Ces caractères particuliers qui résultent de la prédominance d’une arme sur les deux autres dans leur action combinée, ont d’autant plus d’importance au point de vue de l’application et de l’étude des enseignements de l’art militaire, que cet art ne traite uniquement que de l’emploi des troupes qui sont réellement mises en ligne, et qu’il ne dépend guère du général en chef de changer les proportions établies dans l’armée lorsqu’il en prend le commandement.

Nous allons donc chercher à nous rendre compte des modifications que la prédominance de l’une ou de l’autre des trois armes peut imposer à la conduite de la guerre.

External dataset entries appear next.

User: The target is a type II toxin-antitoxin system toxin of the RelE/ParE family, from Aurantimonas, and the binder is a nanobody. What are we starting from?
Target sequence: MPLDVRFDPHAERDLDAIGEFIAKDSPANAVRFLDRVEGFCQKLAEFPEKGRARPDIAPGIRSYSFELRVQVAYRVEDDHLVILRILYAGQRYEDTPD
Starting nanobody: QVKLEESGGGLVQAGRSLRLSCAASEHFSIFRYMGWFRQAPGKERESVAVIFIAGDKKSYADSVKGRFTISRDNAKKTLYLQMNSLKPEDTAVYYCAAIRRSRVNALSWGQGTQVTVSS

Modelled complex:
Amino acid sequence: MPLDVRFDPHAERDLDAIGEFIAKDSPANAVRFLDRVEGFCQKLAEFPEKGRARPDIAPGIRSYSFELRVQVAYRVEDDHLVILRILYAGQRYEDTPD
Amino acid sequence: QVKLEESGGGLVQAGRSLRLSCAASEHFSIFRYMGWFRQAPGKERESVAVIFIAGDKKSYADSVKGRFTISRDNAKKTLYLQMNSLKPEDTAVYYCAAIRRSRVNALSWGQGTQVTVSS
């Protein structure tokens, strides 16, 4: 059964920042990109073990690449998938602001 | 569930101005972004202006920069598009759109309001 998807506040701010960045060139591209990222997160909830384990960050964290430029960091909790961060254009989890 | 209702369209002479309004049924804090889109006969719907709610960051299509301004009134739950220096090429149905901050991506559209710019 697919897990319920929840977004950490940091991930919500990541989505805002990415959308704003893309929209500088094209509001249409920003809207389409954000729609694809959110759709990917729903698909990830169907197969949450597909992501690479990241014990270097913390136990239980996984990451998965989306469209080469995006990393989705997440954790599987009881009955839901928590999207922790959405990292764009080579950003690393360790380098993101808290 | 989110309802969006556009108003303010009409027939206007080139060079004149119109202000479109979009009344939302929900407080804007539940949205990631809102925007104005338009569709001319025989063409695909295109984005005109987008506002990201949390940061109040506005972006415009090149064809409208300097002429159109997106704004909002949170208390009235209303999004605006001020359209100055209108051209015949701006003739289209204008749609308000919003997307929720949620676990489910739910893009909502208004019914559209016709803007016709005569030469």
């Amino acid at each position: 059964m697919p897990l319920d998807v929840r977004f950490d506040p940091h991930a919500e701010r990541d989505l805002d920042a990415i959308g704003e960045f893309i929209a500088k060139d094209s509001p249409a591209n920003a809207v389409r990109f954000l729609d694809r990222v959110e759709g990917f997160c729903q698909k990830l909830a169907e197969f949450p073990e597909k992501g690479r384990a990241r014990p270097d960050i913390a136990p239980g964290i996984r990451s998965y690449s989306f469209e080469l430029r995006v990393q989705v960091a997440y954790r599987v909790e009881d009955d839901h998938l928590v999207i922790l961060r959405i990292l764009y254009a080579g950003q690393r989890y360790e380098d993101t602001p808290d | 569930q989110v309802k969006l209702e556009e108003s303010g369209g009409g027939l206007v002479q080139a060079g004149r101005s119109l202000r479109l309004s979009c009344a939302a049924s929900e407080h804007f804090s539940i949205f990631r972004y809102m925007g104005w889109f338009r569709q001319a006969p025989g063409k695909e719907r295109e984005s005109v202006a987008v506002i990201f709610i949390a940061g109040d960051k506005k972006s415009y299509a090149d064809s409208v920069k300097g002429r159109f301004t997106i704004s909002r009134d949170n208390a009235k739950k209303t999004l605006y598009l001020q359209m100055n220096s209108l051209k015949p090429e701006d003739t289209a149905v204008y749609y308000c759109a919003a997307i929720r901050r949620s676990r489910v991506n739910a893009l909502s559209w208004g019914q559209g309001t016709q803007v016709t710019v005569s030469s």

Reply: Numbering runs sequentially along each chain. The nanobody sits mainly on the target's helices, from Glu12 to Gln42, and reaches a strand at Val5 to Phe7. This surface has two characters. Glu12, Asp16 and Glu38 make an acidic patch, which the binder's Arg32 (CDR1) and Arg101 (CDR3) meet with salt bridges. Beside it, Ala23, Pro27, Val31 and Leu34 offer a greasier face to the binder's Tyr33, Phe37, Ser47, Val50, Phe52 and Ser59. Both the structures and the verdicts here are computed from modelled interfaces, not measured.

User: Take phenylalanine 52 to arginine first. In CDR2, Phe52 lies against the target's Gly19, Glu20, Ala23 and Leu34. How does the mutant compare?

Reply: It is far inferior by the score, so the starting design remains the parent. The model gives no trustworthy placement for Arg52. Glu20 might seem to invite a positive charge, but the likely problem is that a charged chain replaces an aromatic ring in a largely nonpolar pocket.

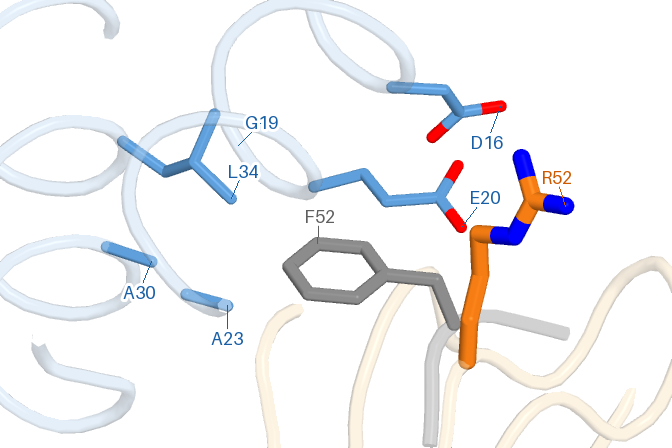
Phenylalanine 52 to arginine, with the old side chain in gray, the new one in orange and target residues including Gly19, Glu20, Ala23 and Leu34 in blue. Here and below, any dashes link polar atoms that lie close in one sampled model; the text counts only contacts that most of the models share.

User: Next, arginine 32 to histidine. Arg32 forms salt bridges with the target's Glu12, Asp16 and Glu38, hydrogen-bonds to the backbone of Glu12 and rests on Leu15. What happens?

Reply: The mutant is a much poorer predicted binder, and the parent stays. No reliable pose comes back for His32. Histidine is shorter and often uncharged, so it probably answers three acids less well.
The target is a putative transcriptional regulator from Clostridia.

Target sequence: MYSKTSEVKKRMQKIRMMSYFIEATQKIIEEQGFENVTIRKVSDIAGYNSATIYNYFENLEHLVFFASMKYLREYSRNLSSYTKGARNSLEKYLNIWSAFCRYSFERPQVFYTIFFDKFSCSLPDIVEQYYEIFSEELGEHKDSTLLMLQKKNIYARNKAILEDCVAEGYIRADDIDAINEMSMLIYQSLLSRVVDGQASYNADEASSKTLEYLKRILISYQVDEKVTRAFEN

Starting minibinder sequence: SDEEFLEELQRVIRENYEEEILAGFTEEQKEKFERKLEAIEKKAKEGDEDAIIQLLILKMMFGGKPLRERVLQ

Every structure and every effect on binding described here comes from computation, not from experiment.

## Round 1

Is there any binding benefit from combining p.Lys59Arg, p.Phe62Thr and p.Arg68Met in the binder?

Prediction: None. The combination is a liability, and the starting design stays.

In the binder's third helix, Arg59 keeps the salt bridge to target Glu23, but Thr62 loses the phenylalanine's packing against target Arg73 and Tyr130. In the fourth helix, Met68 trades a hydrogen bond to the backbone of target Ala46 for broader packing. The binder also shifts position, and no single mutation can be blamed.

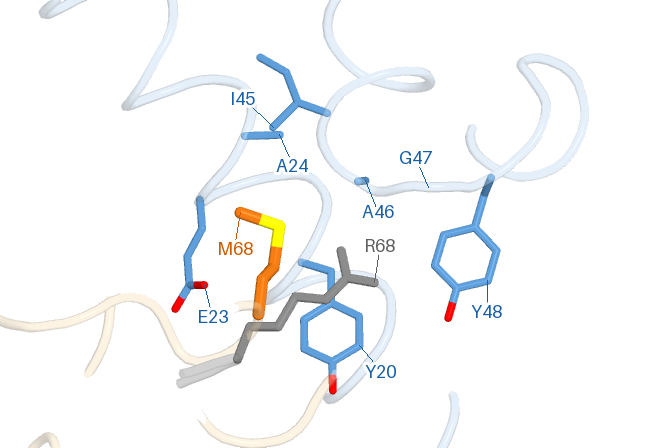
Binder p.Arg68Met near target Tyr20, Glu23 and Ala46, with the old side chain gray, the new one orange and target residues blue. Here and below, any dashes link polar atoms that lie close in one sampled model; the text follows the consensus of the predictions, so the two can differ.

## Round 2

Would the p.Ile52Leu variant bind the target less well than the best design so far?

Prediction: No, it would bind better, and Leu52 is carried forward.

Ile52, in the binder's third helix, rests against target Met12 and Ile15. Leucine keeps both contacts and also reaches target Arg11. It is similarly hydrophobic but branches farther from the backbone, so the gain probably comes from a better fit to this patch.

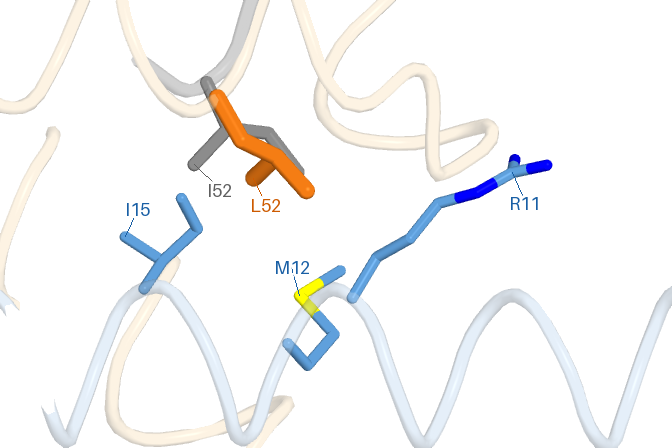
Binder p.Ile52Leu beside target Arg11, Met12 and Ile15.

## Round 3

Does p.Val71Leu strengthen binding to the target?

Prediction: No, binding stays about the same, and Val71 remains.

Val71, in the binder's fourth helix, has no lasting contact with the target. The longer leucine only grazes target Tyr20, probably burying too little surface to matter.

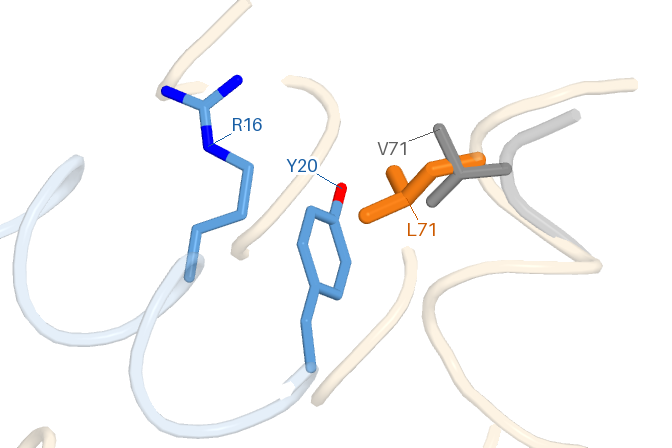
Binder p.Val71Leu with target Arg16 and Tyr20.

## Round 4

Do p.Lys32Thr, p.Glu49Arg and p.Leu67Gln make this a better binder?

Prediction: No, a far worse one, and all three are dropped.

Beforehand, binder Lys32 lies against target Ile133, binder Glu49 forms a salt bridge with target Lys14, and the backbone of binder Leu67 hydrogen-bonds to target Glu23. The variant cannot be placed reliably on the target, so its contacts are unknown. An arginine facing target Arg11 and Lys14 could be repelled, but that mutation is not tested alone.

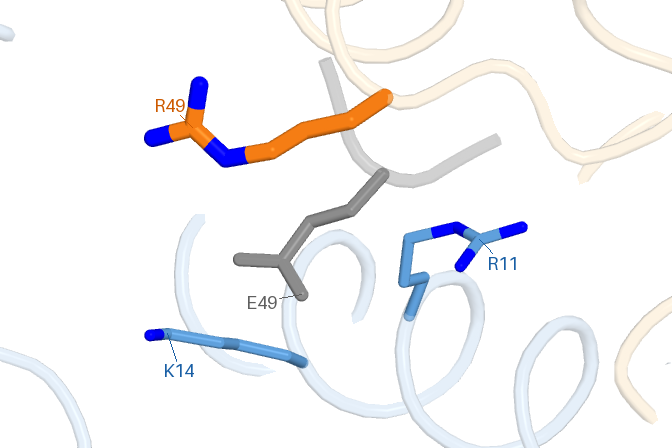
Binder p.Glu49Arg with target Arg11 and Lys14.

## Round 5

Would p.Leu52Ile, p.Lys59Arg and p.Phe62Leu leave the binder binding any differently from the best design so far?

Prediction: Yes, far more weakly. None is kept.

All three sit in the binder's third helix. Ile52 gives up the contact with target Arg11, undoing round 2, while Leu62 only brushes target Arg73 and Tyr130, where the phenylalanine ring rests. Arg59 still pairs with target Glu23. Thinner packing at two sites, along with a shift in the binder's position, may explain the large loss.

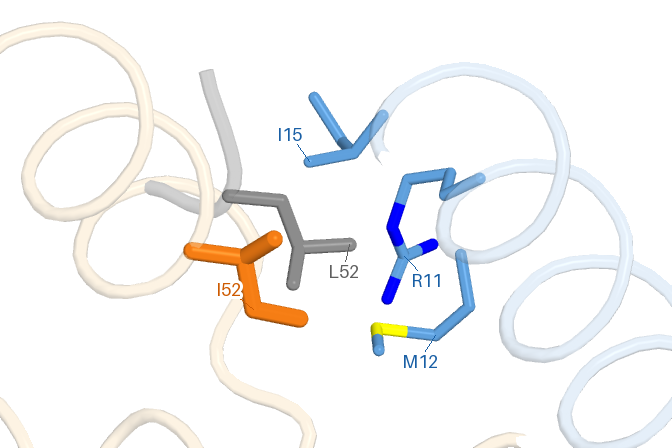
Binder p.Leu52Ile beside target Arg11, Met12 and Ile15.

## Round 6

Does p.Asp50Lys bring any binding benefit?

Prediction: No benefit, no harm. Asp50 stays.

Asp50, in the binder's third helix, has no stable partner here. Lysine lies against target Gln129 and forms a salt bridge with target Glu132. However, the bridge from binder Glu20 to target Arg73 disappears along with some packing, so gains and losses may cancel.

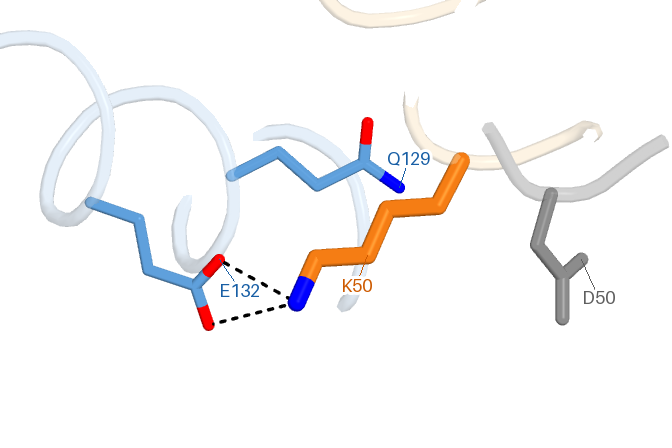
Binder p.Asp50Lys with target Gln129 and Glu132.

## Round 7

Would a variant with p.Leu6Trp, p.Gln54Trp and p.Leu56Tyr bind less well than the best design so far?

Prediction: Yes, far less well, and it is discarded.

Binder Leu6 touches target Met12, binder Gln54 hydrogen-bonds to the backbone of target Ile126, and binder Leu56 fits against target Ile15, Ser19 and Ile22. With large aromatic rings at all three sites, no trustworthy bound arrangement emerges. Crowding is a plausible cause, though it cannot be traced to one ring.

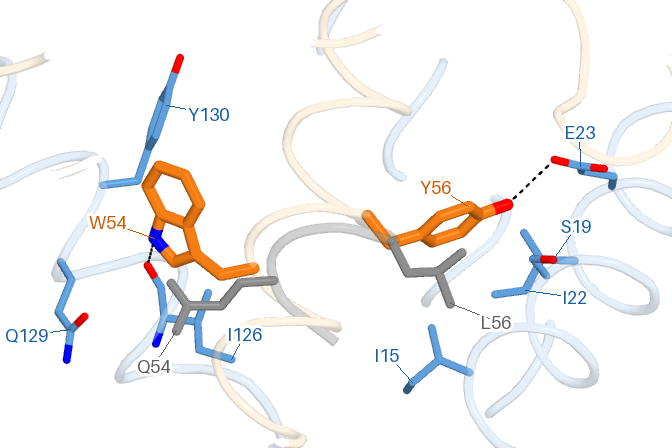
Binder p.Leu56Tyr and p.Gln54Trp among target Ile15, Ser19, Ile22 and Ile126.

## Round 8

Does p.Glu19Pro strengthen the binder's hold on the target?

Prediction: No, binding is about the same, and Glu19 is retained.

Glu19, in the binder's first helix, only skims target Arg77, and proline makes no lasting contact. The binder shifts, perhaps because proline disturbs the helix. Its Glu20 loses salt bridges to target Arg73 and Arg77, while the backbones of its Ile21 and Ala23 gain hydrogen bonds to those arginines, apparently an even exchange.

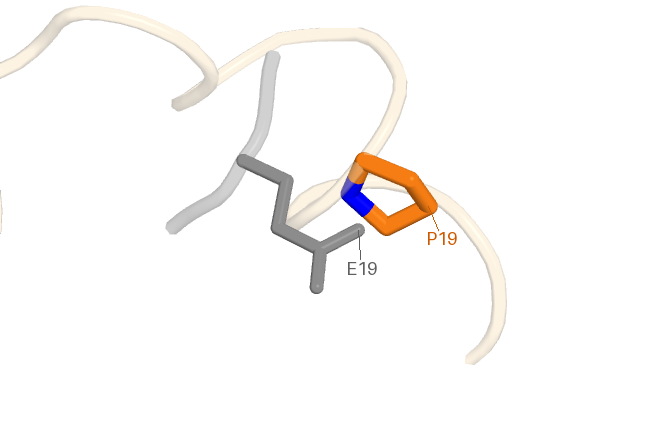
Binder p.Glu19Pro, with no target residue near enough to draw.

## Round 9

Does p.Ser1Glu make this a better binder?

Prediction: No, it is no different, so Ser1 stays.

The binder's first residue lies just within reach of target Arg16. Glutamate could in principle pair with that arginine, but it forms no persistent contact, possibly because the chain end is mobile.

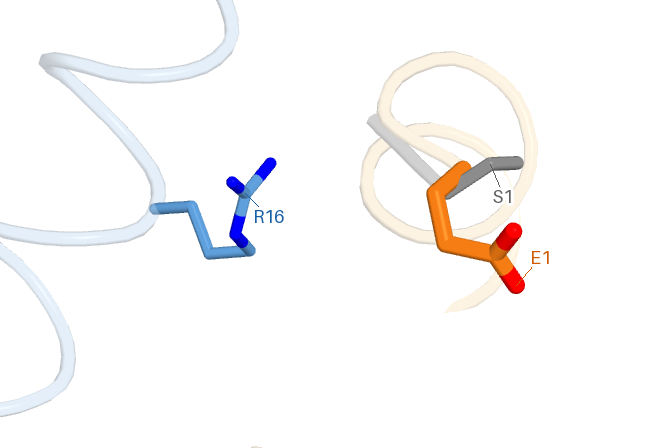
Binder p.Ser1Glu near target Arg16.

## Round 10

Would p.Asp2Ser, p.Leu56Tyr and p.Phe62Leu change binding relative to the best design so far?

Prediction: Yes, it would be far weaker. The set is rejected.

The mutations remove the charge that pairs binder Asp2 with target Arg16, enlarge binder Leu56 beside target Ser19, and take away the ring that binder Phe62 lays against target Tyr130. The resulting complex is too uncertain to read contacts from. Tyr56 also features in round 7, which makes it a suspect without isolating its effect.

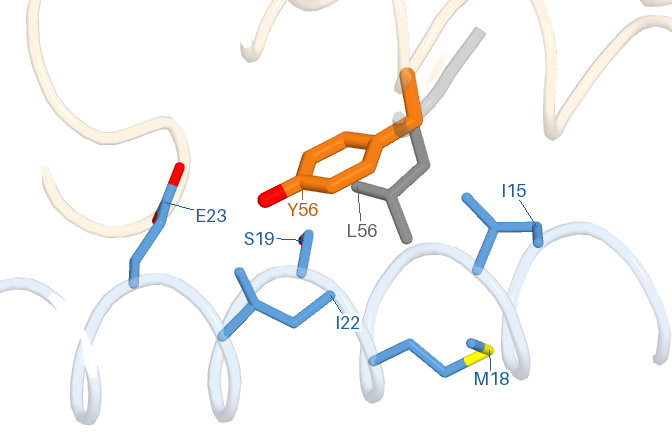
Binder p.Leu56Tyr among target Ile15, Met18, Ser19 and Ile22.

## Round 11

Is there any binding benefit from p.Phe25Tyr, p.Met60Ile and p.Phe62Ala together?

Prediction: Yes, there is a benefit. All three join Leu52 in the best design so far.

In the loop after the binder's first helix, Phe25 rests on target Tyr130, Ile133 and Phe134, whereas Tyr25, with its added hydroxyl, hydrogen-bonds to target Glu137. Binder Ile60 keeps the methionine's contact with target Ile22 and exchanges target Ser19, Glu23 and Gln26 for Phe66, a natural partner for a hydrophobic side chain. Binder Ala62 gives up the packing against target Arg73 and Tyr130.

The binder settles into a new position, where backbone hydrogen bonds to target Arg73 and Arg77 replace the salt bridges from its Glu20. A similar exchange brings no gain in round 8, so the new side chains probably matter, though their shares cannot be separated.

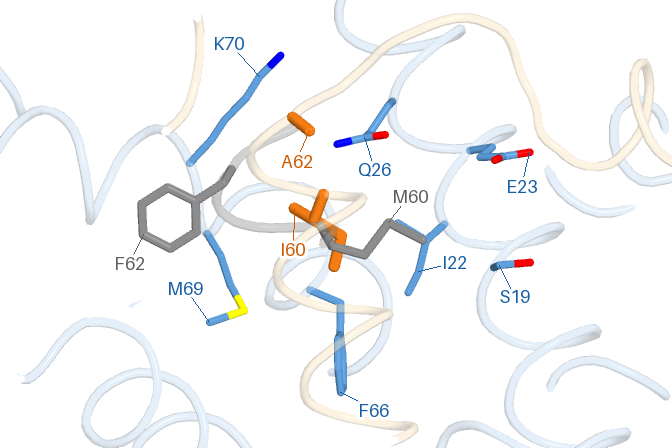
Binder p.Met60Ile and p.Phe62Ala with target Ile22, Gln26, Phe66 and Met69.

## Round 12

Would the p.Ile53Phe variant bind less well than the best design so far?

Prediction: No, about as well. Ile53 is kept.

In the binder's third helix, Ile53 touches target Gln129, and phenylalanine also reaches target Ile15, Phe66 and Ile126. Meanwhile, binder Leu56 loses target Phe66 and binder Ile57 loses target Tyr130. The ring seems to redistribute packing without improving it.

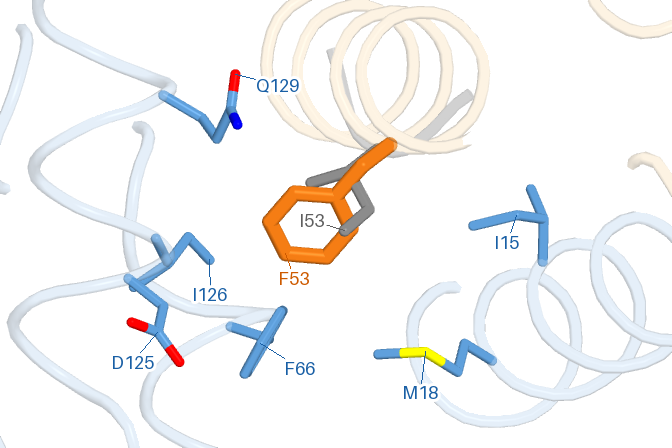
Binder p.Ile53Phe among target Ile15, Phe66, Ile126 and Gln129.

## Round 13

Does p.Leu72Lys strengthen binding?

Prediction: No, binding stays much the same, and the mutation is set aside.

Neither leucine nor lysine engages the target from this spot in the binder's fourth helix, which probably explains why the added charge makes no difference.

Un excès en artillerie imprimera aux entreprises un caractère plus passif qu’actif. On recherchera particulièrement les fortes positions, les grandes coupures de terrain, les montagnes même. On confiera ainsi aux obstacles naturels la protection et la défense des nombreuses bouches à feu dont on disposera, et, s’appuyant sur la grande force du mode défensif, on attendra que l’ennemi se présente et s’expose, de lui-même, à l’effet destructeur d’un feu formidable. Toute la guerre prendra une allure grave et méthodique.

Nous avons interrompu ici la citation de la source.